Stored items from a collection:
#####

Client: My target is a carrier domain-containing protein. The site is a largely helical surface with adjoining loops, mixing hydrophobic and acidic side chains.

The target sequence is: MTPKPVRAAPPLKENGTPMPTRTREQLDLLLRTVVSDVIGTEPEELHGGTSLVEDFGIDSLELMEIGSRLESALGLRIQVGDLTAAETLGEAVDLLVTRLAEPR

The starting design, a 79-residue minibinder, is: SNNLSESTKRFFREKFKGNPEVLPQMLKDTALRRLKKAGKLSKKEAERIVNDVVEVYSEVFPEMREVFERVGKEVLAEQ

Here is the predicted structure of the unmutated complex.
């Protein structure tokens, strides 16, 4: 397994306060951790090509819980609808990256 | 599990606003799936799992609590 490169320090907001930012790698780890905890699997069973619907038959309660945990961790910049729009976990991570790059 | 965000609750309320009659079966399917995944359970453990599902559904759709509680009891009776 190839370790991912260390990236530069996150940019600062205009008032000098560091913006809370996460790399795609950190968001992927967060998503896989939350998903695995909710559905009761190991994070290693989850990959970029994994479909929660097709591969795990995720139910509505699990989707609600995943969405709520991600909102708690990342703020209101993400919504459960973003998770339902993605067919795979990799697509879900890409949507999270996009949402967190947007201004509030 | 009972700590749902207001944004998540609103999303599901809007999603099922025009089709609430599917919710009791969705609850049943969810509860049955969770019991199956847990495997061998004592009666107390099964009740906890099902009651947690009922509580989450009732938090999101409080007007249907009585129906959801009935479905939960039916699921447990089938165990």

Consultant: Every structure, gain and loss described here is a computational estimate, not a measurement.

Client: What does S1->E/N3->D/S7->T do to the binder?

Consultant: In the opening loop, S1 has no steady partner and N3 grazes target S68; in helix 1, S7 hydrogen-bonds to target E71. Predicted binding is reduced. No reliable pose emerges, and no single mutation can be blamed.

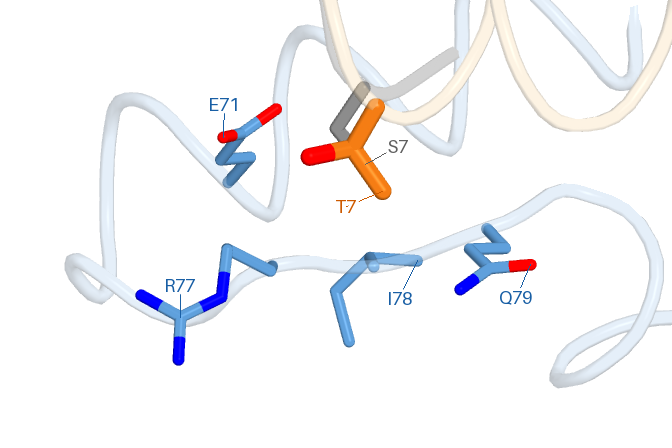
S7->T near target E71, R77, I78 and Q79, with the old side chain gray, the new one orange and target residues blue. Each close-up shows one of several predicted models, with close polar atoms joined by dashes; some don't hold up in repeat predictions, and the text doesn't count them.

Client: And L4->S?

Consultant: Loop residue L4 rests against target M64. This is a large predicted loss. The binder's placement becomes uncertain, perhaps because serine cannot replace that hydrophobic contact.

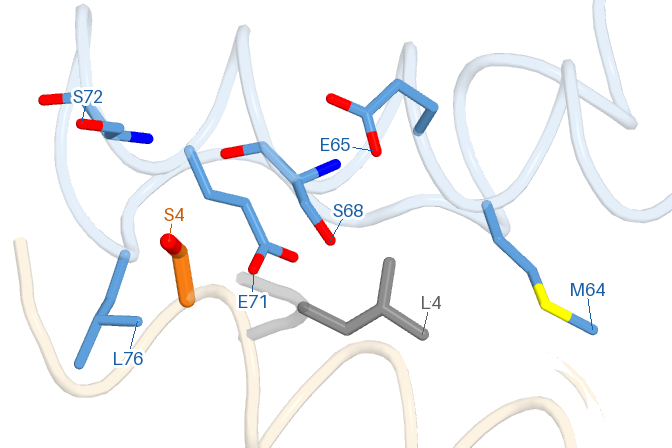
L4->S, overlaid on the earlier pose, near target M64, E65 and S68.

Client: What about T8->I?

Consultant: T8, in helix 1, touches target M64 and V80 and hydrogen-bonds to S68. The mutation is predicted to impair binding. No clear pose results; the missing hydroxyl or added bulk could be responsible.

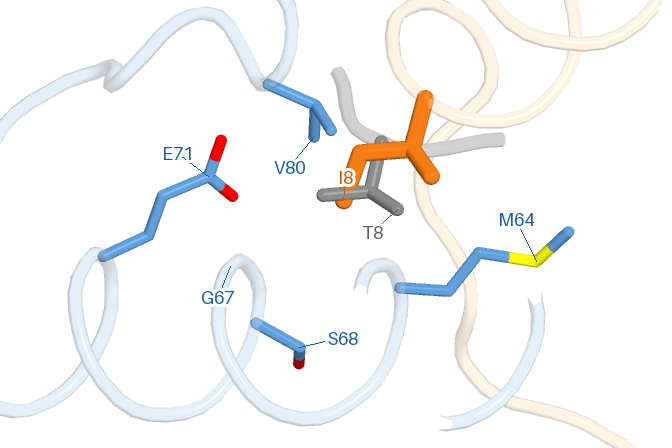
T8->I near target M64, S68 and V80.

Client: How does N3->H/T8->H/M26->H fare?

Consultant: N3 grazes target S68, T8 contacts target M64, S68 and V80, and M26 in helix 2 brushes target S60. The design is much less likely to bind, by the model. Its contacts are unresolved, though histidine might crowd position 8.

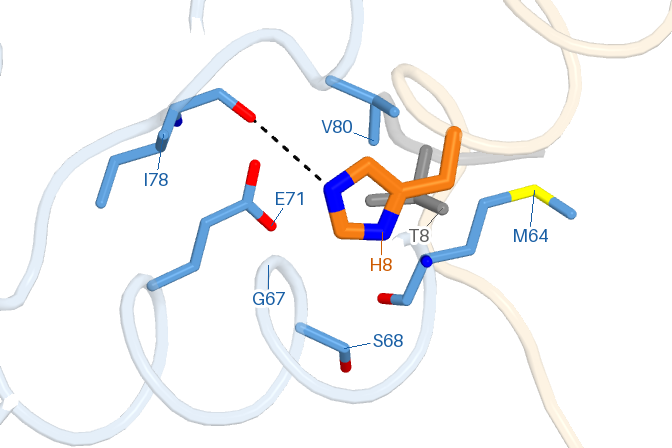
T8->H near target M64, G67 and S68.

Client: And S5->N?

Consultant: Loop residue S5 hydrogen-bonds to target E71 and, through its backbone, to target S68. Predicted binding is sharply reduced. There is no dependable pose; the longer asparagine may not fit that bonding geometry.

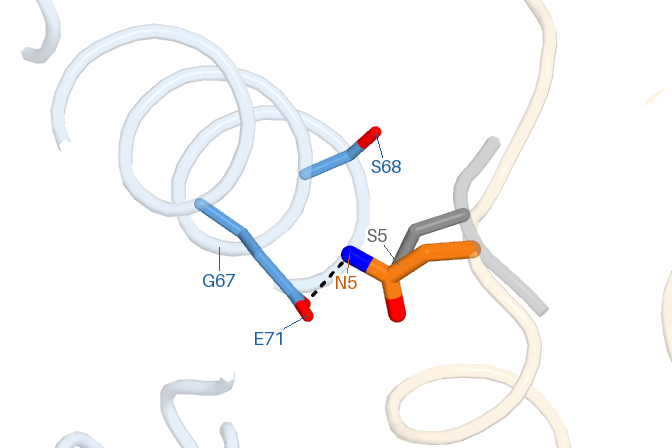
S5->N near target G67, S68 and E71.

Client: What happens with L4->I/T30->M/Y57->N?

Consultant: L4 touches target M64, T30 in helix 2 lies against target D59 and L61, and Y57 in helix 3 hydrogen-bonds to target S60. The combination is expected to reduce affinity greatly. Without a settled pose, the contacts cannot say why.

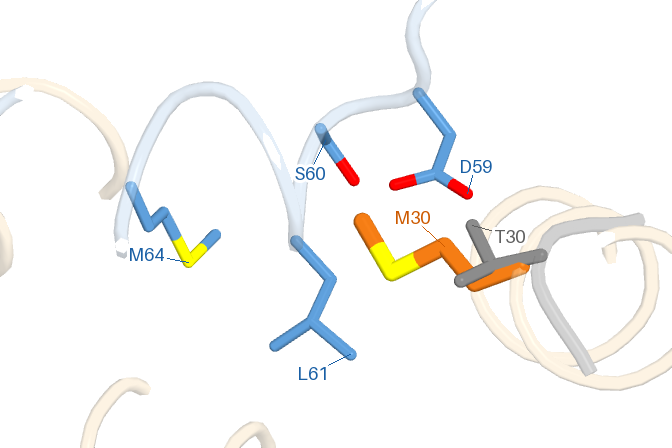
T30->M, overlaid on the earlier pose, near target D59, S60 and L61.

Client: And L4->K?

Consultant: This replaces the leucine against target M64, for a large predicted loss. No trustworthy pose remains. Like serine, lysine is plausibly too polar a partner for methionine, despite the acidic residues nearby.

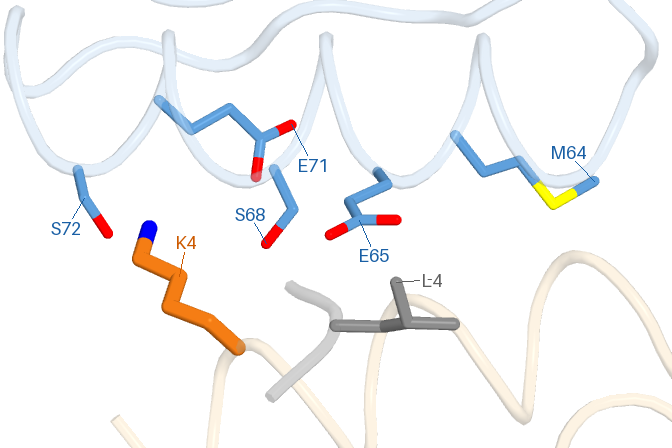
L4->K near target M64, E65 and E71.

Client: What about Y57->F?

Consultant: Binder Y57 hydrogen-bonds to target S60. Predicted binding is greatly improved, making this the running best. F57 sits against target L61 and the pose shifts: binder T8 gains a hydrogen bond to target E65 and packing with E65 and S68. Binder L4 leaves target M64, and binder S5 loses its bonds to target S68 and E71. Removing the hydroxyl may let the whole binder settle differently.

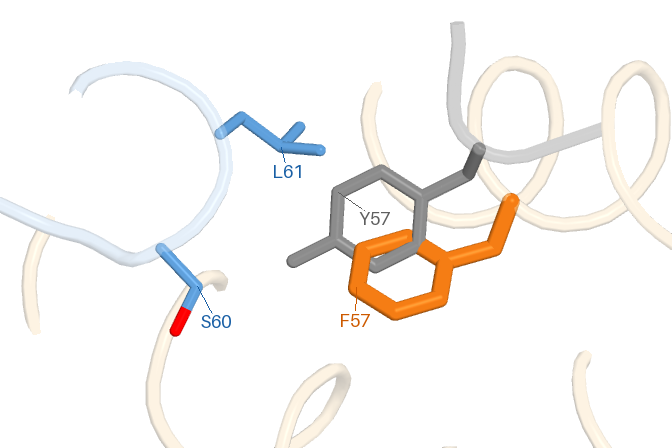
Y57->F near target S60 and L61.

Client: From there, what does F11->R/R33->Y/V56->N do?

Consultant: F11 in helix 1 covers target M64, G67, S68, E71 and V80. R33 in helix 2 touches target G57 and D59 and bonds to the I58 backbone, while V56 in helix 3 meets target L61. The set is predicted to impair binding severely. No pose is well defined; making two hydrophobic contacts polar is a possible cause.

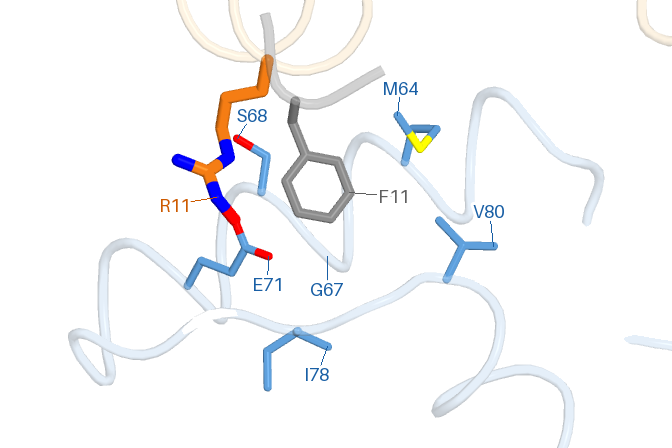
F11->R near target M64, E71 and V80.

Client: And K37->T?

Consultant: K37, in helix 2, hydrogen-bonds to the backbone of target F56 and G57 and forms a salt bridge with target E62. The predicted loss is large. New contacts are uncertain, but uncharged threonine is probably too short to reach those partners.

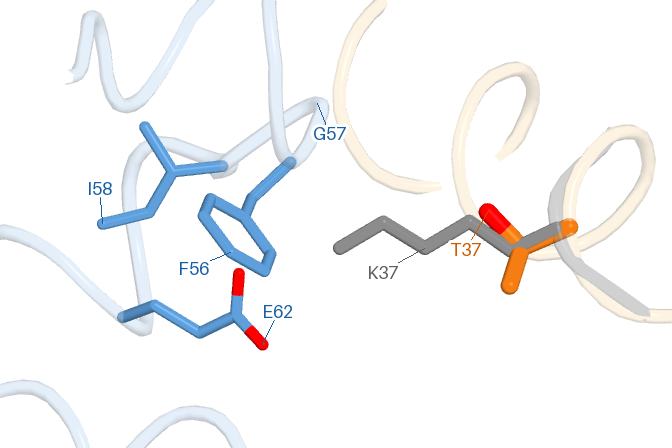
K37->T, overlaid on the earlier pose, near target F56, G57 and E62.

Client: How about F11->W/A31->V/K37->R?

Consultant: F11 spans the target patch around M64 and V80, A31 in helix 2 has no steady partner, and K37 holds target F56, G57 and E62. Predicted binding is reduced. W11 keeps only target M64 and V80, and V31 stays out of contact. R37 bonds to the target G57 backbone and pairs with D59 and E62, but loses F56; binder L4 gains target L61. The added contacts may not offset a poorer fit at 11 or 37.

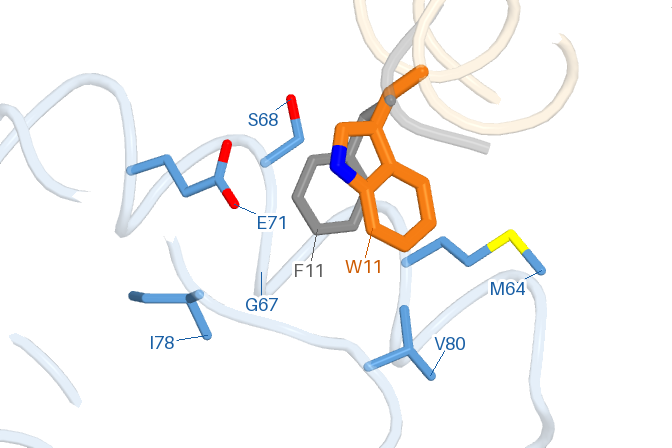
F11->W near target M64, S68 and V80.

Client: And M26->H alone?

#####

Task objective: Every record above needs to be repeated exactly; pictures are to be left out.

Solution below:
Client: My target is a carrier domain-containing protein. The site is a largely helical surface with adjoining loops, mixing hydrophobic and acidic side chains.

The target sequence is: MTPKPVRAAPPLKENGTPMPTRTREQLDLLLRTVVSDVIGTEPEELHGGTSLVEDFGIDSLELMEIGSRLESALGLRIQVGDLTAAETLGEAVDLLVTRLAEPR

The starting design, a 79-residue minibinder, is: SNNLSESTKRFFREKFKGNPEVLPQMLKDTALRRLKKAGKLSKKEAERIVNDVVEVYSEVFPEMREVFERVGKEVLAEQ

Here is the predicted structure of the unmutated complex.
């Protein structure tokens, strides 16, 4: 397994306060951790090509819980609808990256 | 599990606003799936799992609590 490169320090907001930012790698780890905890699997069973619907038959309660945990961790910049729009976990991570790059 | 965000609750309320009659079966399917995944359970453990599902559904759709509680009891009776 190839370790991912260390990236530069996150940019600062205009008032000098560091913006809370996460790399795609950190968001992927967060998503896989939350998903695995909710559905009761190991994070290693989850990959970029994994479909929660097709591969795990995720139910509505699990989707609600995943969405709520991600909102708690990342703020209101993400919504459960973003998770339902993605067919795979990799697509879900890409949507999270996009949402967190947007201004509030 | 009972700590749902207001944004998540609103999303599901809007999603099922025009089709609430599917919710009791969705609850049943969810509860049955969770019991199956847990495997061998004592009666107390099964009740906890099902009651947690009922509580989450009732938090999101409080007007249907009585129906959801009935479905939960039916699921447990089938165990």

Consultant: Every structure, gain and loss described here is a computational estimate, not a measurement.

Client: What does S1->E/N3->D/S7->T do to the binder?

Consultant: In the opening loop, S1 has no steady partner and N3 grazes target S68; in helix 1, S7 hydrogen-bonds to target E71. Predicted binding is reduced. No reliable pose emerges, and no single mutation can be blamed.

S7->T near target E71, R77, I78 and Q79, with the old side chain gray, the new one orange and target residues blue. Each close-up shows one of several predicted models, with close polar atoms joined by dashes; some don't hold up in repeat predictions, and the text doesn't count them.

Client: And L4->S?

Consultant: Loop residue L4 rests against target M64. This is a large predicted loss. The binder's placement becomes uncertain, perhaps because serine cannot replace that hydrophobic contact.

L4->S, overlaid on the earlier pose, near target M64, E65 and S68.

Client: What about T8->I?

Consultant: T8, in helix 1, touches target M64 and V80 and hydrogen-bonds to S68. The mutation is predicted to impair binding. No clear pose results; the missing hydroxyl or added bulk could be responsible.

T8->I near target M64, S68 and V80.

Client: How does N3->H/T8->H/M26->H fare?

Consultant: N3 grazes target S68, T8 contacts target M64, S68 and V80, and M26 in helix 2 brushes target S60. The design is much less likely to bind, by the model. Its contacts are unresolved, though histidine might crowd position 8.

T8->H near target M64, G67 and S68.

Client: And S5->N?

Consultant: Loop residue S5 hydrogen-bonds to target E71 and, through its backbone, to target S68. Predicted binding is sharply reduced. There is no dependable pose; the longer asparagine may not fit that bonding geometry.

S5->N near target G67, S68 and E71.

Client: What happens with L4->I/T30->M/Y57->N?

Consultant: L4 touches target M64, T30 in helix 2 lies against target D59 and L61, and Y57 in helix 3 hydrogen-bonds to target S60. The combination is expected to reduce affinity greatly. Without a settled pose, the contacts cannot say why.

T30->M, overlaid on the earlier pose, near target D59, S60 and L61.

Client: And L4->K?

Consultant: This replaces the leucine against target M64, for a large predicted loss. No trustworthy pose remains. Like serine, lysine is plausibly too polar a partner for methionine, despite the acidic residues nearby.

L4->K near target M64, E65 and E71.

Client: What about Y57->F?

Consultant: Binder Y57 hydrogen-bonds to target S60. Predicted binding is greatly improved, making this the running best. F57 sits against target L61 and the pose shifts: binder T8 gains a hydrogen bond to target E65 and packing with E65 and S68. Binder L4 leaves target M64, and binder S5 loses its bonds to target S68 and E71. Removing the hydroxyl may let the whole binder settle differently.

Y57->F near target S60 and L61.

Client: From there, what does F11->R/R33->Y/V56->N do?

Consultant: F11 in helix 1 covers target M64, G67, S68, E71 and V80. R33 in helix 2 touches target G57 and D59 and bonds to the I58 backbone, while V56 in helix 3 meets target L61. The set is predicted to impair binding severely. No pose is well defined; making two hydrophobic contacts polar is a possible cause.

F11->R near target M64, E71 and V80.

Client: And K37->T?

Consultant: K37, in helix 2, hydrogen-bonds to the backbone of target F56 and G57 and forms a salt bridge with target E62. The predicted loss is large. New contacts are uncertain, but uncharged threonine is probably too short to reach those partners.

K37->T, overlaid on the earlier pose, near target F56, G57 and E62.

Client: How about F11->W/A31->V/K37->R?

Consultant: F11 spans the target patch around M64 and V80, A31 in helix 2 has no steady partner, and K37 holds target F56, G57 and E62. Predicted binding is reduced. W11 keeps only target M64 and V80, and V31 stays out of contact. R37 bonds to the target G57 backbone and pairs with D59 and E62, but loses F56; binder L4 gains target L61. The added contacts may not offset a poorer fit at 11 or 37.

F11->W near target M64, S68 and V80.

Client: And M26->H alone?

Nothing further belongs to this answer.